Analysts had pointed out that EDS' cash flow was threatened by the settlement of a £140m debt for a previous investment. The research note from Merrill Lynch warned, "Reduced financial flexibility may impact the company's ability to effectively compete for contracts."
With huge contracts such as the Inland Revenue on the table, such comments caused an understandable stir.
Robert Morgan, chief executive at outsourcing specialist Morgan Chambers, acknowledged that the dramatic drop in share price and associated news will concern IT decision-makers, but said such worries are unfounded.

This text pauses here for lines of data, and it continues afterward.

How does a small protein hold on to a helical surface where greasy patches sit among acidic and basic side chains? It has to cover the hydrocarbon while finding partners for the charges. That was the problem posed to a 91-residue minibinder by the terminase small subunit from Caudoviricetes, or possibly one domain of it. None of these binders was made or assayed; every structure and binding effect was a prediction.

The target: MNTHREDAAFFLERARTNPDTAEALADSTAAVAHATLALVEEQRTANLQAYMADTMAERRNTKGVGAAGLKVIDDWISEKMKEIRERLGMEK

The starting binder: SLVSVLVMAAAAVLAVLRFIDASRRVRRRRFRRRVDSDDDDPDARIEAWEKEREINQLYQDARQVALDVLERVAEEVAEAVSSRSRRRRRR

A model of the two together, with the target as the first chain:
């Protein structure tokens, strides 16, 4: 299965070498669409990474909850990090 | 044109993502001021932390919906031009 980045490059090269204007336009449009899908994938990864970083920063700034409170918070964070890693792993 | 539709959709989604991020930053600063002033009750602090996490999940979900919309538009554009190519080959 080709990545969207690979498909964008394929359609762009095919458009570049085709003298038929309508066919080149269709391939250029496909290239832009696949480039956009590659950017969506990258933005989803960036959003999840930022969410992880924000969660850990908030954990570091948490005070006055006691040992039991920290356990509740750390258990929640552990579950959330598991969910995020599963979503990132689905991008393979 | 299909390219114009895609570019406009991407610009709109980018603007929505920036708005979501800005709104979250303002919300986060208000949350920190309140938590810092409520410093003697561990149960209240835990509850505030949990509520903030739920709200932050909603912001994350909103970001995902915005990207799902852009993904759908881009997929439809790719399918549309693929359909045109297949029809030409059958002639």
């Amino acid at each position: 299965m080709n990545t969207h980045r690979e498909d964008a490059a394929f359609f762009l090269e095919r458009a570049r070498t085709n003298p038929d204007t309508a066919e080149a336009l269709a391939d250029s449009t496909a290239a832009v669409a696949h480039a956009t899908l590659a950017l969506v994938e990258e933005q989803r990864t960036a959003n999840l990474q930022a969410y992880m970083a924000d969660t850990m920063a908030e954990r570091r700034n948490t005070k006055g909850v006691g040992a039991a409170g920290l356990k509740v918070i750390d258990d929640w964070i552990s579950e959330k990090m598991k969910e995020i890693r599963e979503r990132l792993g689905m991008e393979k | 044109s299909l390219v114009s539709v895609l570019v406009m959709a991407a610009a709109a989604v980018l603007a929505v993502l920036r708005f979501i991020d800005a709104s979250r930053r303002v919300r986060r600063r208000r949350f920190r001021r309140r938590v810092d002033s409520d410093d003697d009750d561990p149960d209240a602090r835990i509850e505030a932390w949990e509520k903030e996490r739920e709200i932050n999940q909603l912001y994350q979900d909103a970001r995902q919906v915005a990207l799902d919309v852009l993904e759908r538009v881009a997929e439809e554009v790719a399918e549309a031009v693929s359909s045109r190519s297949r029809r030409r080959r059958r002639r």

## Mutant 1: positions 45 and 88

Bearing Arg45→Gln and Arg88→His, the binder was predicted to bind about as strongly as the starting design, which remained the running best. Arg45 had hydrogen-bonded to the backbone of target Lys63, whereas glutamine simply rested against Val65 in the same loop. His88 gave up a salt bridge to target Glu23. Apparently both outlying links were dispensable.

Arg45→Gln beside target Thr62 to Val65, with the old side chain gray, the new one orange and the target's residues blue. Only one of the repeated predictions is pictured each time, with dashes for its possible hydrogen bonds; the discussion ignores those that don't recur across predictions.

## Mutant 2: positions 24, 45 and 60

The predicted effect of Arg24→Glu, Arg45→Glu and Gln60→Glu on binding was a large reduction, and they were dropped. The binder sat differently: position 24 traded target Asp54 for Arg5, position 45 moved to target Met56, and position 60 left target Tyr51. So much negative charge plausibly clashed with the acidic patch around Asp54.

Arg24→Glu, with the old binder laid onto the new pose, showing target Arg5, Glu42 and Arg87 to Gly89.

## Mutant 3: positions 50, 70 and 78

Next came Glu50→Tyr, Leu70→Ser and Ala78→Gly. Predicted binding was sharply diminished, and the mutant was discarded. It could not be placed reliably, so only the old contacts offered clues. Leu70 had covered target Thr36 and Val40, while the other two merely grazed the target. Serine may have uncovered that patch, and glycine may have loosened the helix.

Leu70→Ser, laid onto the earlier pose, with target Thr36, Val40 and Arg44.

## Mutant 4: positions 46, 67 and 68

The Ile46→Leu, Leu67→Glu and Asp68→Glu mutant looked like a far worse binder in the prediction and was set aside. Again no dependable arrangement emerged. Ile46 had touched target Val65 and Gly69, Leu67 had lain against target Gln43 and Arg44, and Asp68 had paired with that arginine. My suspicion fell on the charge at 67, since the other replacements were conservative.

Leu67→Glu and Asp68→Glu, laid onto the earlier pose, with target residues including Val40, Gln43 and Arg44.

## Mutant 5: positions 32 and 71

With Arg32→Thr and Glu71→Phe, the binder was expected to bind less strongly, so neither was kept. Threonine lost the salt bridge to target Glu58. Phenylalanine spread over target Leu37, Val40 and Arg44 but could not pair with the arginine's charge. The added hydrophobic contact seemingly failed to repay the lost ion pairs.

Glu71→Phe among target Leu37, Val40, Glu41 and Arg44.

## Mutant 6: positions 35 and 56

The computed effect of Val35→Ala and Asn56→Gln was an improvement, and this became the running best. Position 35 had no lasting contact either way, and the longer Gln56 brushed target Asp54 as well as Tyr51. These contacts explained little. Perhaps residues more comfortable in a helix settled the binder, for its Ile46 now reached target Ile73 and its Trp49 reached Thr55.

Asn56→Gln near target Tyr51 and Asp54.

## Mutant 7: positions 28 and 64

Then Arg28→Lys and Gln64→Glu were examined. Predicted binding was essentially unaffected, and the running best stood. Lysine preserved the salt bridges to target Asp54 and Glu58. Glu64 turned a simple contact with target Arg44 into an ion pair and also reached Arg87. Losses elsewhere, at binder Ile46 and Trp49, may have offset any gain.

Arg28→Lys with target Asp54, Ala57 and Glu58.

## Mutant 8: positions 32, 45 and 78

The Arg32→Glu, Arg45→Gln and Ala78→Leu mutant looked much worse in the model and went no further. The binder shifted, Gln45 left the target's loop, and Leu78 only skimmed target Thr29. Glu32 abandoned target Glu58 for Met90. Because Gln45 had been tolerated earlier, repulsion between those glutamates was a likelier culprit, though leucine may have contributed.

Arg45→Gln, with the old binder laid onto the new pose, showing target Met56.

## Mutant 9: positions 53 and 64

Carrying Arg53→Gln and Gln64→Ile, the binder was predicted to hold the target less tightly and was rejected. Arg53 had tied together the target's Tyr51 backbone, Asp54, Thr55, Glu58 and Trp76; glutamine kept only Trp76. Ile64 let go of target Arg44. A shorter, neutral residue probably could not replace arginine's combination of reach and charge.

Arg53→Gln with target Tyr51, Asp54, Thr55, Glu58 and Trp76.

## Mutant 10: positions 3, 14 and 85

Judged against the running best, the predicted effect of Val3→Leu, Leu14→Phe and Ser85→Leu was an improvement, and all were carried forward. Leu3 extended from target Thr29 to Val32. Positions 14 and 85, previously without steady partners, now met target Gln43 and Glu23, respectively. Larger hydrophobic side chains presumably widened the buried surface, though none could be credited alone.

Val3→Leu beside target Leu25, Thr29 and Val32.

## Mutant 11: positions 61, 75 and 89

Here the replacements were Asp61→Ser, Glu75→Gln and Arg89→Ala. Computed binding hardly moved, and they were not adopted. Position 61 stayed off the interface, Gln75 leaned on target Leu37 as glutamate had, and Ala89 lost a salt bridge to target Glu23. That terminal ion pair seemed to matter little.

He said the lack of investor confidence in EDS showed a misunderstanding of the company. The debt would not affect the company's operating position and EDS could easily borrow cash at good rates to finance costly bids and the set-up costs of contracts, he added.
"EDS is the king of forward book, with contracts stretching 10 or more years into the future. Is the UK Government going to be a bad debt?" Morgan said. "EDS runs significant parts of central government. In the US, customers include the Pentagon and Rolls Royce.
"To suggest that EDS would have problems raising funds for large-scale outsourcing agreements is fatuous, inane rubbish. What better risk is there than a 10-year contract to supply a FTSE company?"